Task:
Whenever a line below holds the word "those", copy that line.
________________
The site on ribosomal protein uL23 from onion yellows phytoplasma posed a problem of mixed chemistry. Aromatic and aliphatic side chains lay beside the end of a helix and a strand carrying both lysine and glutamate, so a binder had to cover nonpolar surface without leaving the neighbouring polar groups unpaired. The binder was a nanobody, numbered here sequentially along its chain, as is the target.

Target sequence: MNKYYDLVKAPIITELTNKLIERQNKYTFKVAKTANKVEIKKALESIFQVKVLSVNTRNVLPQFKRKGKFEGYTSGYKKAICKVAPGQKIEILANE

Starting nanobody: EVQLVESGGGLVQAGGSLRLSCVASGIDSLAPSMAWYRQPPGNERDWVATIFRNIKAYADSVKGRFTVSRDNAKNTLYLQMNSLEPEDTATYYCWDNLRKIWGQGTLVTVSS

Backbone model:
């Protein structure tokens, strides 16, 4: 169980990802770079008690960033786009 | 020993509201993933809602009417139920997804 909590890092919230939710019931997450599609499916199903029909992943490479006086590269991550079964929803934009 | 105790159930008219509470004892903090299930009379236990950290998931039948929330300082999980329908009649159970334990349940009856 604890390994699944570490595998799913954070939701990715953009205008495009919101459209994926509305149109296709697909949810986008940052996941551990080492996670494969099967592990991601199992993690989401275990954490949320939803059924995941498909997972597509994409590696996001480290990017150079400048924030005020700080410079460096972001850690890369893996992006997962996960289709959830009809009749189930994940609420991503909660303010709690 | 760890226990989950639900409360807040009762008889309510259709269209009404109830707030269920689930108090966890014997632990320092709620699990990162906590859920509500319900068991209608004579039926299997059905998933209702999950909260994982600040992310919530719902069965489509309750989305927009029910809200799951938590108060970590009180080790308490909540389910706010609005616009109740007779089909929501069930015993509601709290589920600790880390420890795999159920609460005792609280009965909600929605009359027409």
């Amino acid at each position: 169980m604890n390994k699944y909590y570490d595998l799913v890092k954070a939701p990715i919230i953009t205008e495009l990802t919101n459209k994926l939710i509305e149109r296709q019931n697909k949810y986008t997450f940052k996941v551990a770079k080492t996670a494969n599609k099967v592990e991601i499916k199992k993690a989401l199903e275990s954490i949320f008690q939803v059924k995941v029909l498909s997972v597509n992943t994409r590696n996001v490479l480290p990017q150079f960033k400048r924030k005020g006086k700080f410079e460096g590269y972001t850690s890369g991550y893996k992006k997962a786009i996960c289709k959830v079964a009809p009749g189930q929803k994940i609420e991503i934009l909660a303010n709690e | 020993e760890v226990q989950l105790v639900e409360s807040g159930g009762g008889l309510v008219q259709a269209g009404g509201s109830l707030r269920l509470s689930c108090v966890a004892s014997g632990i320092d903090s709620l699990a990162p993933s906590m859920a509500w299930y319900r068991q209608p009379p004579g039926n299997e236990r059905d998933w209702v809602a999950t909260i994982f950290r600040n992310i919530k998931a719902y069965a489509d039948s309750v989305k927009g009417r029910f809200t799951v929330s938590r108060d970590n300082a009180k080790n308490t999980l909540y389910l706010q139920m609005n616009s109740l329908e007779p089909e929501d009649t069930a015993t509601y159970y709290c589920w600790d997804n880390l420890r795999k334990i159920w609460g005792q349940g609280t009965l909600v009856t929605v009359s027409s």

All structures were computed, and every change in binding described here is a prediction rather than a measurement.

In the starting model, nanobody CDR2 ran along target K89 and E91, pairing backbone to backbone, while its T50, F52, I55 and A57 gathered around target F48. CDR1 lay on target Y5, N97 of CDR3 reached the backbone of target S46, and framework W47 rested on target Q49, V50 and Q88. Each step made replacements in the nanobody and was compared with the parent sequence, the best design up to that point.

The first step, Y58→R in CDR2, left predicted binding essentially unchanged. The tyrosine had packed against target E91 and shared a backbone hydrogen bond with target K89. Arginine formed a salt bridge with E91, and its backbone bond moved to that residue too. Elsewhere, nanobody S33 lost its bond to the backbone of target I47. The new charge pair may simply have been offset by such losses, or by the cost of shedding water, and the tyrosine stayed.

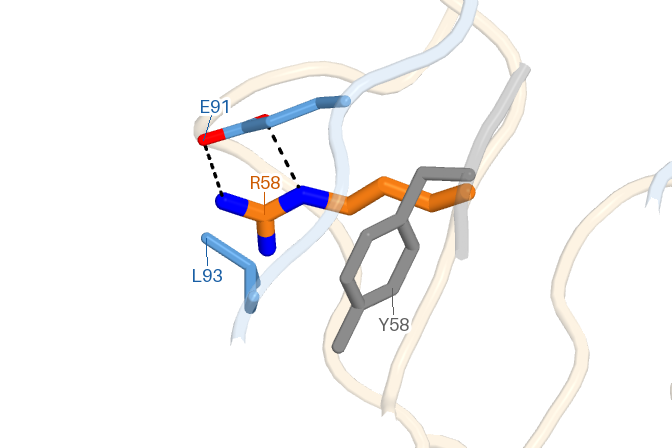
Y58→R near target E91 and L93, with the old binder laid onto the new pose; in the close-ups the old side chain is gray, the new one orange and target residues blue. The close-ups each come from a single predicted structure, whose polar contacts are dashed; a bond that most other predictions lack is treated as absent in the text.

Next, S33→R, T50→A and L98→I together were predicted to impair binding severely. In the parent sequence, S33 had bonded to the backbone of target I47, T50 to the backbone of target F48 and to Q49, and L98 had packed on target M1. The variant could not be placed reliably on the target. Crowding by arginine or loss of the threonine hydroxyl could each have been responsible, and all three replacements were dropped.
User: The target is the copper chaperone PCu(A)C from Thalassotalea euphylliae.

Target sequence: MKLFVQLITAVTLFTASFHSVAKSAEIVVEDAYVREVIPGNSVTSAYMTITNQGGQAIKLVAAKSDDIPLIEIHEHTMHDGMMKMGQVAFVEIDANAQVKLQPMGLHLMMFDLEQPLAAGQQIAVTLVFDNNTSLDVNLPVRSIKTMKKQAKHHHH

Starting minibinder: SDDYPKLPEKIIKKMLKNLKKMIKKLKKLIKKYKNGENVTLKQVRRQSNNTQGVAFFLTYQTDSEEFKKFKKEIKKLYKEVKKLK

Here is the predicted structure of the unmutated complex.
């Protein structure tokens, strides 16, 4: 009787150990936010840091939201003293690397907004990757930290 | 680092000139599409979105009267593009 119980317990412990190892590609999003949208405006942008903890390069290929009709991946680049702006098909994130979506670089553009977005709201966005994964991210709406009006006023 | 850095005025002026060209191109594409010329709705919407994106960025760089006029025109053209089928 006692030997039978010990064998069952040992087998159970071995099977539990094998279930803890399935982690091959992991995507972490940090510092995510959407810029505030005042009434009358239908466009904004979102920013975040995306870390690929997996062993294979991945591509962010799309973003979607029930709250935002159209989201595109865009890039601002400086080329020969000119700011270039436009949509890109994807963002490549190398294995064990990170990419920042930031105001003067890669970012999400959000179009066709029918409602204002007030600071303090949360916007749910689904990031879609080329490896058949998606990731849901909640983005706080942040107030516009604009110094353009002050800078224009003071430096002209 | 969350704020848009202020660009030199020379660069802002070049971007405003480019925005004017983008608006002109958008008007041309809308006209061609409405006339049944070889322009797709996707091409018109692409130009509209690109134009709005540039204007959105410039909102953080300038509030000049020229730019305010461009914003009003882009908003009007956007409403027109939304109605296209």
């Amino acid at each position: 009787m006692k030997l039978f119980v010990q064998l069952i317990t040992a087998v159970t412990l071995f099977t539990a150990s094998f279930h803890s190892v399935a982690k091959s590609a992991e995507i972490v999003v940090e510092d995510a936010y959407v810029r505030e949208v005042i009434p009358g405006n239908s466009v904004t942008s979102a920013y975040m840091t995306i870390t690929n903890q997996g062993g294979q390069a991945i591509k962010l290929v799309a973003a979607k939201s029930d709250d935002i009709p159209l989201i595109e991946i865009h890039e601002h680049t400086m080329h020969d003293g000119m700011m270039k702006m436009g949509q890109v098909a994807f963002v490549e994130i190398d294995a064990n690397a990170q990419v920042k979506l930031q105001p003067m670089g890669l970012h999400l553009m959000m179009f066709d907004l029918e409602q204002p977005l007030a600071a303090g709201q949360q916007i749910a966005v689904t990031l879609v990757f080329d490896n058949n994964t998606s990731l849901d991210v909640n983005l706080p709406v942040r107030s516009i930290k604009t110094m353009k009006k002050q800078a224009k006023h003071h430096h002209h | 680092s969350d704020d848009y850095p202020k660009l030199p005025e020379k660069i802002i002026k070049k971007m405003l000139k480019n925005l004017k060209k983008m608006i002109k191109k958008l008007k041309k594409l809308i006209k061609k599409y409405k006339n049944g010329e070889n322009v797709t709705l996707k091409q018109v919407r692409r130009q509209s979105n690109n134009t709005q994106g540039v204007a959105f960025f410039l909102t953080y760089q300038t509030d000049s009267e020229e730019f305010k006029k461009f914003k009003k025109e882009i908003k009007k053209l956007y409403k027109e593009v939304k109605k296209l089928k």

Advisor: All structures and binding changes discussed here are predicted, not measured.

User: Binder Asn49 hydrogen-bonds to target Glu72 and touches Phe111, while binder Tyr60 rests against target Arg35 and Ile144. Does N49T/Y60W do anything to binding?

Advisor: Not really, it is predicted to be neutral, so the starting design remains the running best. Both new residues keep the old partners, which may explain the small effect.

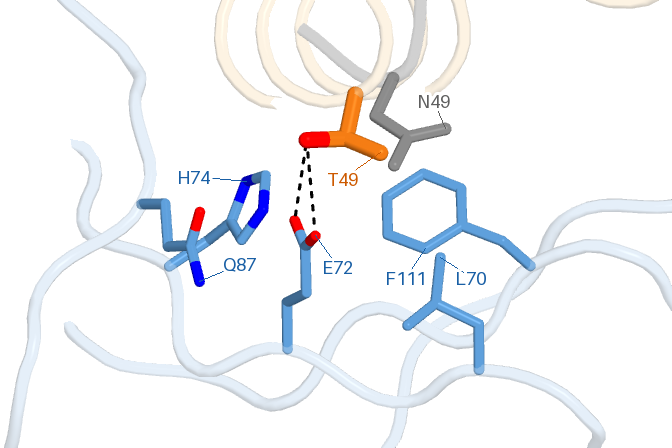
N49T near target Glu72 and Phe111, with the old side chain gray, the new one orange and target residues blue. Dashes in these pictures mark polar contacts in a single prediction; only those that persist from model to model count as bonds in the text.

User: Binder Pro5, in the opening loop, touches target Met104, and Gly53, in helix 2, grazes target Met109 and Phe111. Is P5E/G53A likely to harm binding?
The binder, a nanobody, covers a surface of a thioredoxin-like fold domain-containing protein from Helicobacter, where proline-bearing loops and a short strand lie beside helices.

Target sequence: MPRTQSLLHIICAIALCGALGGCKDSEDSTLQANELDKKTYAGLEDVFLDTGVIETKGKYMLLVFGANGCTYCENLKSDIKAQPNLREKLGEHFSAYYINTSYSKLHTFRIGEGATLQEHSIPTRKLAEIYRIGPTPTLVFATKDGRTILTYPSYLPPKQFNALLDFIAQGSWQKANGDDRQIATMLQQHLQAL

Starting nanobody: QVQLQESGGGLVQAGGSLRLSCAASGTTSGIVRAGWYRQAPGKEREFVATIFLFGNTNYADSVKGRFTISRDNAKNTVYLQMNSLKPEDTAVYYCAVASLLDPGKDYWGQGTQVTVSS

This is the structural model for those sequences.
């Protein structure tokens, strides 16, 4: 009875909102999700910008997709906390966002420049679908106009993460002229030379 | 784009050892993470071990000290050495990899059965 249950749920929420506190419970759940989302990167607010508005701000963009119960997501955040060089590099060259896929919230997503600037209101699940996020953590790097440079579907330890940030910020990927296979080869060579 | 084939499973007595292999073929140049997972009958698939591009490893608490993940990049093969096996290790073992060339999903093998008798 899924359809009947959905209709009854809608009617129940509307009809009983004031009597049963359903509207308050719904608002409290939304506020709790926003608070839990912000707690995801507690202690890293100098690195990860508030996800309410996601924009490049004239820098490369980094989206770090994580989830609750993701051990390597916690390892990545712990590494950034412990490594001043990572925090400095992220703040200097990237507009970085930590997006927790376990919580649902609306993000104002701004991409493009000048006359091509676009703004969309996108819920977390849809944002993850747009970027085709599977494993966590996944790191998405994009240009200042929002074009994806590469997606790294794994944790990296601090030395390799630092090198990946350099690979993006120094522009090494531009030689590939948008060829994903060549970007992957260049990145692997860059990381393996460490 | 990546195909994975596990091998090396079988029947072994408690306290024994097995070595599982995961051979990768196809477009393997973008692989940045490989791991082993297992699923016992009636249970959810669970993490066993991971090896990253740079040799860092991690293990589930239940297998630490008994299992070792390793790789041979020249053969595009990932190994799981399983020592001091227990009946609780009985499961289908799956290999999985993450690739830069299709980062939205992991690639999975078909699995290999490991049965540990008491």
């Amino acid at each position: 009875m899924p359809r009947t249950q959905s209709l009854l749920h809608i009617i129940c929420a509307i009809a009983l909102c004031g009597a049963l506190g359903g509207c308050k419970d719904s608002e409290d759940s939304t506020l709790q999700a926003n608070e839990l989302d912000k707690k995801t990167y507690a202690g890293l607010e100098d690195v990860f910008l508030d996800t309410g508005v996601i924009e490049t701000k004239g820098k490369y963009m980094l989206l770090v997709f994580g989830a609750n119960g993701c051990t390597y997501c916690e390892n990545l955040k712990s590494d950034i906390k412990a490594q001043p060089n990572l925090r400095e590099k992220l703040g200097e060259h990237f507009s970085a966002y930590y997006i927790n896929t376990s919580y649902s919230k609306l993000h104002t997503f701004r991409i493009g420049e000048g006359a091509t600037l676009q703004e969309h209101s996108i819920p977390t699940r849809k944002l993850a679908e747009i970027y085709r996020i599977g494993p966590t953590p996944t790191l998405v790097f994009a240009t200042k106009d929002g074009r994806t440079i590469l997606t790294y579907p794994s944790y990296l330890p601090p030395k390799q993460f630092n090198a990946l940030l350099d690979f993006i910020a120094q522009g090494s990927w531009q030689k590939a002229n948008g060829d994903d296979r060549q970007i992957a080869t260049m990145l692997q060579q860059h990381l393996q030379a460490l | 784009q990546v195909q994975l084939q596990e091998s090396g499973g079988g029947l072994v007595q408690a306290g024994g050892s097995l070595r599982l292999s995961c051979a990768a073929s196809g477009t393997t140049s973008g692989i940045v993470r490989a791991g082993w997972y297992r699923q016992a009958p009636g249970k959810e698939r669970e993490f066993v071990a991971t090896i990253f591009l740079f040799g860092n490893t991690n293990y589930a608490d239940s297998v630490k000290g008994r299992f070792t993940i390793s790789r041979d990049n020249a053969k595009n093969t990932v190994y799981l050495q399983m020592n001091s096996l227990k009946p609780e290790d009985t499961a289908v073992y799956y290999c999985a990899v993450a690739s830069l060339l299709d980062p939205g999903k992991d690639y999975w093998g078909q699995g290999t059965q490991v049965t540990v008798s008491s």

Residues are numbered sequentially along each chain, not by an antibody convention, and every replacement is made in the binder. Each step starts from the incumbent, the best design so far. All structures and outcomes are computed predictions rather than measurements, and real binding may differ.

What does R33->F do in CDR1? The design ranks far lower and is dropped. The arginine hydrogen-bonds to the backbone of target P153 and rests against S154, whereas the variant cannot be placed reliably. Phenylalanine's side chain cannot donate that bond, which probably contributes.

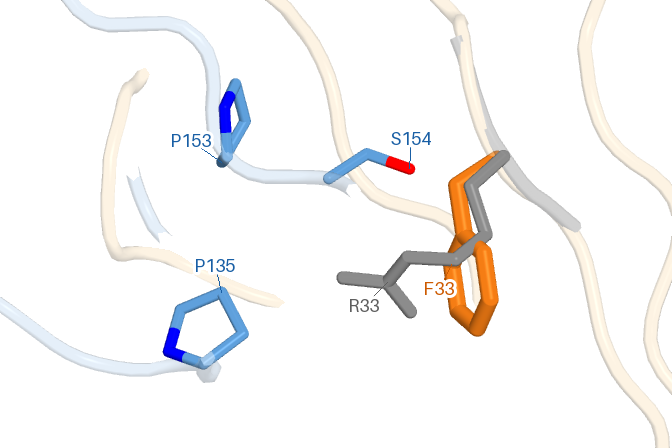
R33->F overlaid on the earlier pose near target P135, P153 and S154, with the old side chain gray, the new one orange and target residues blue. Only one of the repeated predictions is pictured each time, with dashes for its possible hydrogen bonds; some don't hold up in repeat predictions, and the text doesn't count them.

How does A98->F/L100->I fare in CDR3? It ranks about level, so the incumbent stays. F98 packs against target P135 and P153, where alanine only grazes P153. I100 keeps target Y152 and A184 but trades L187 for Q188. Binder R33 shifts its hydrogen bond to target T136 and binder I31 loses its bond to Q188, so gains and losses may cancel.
________________
Completed task:
N49T near target Glu72 and Phe111, with the old side chain gray, the new one orange and target residues blue. Dashes in these pictures mark polar contacts in a single prediction; only those that persist from model to model count as bonds in the text.
This is the structural model for those sequences.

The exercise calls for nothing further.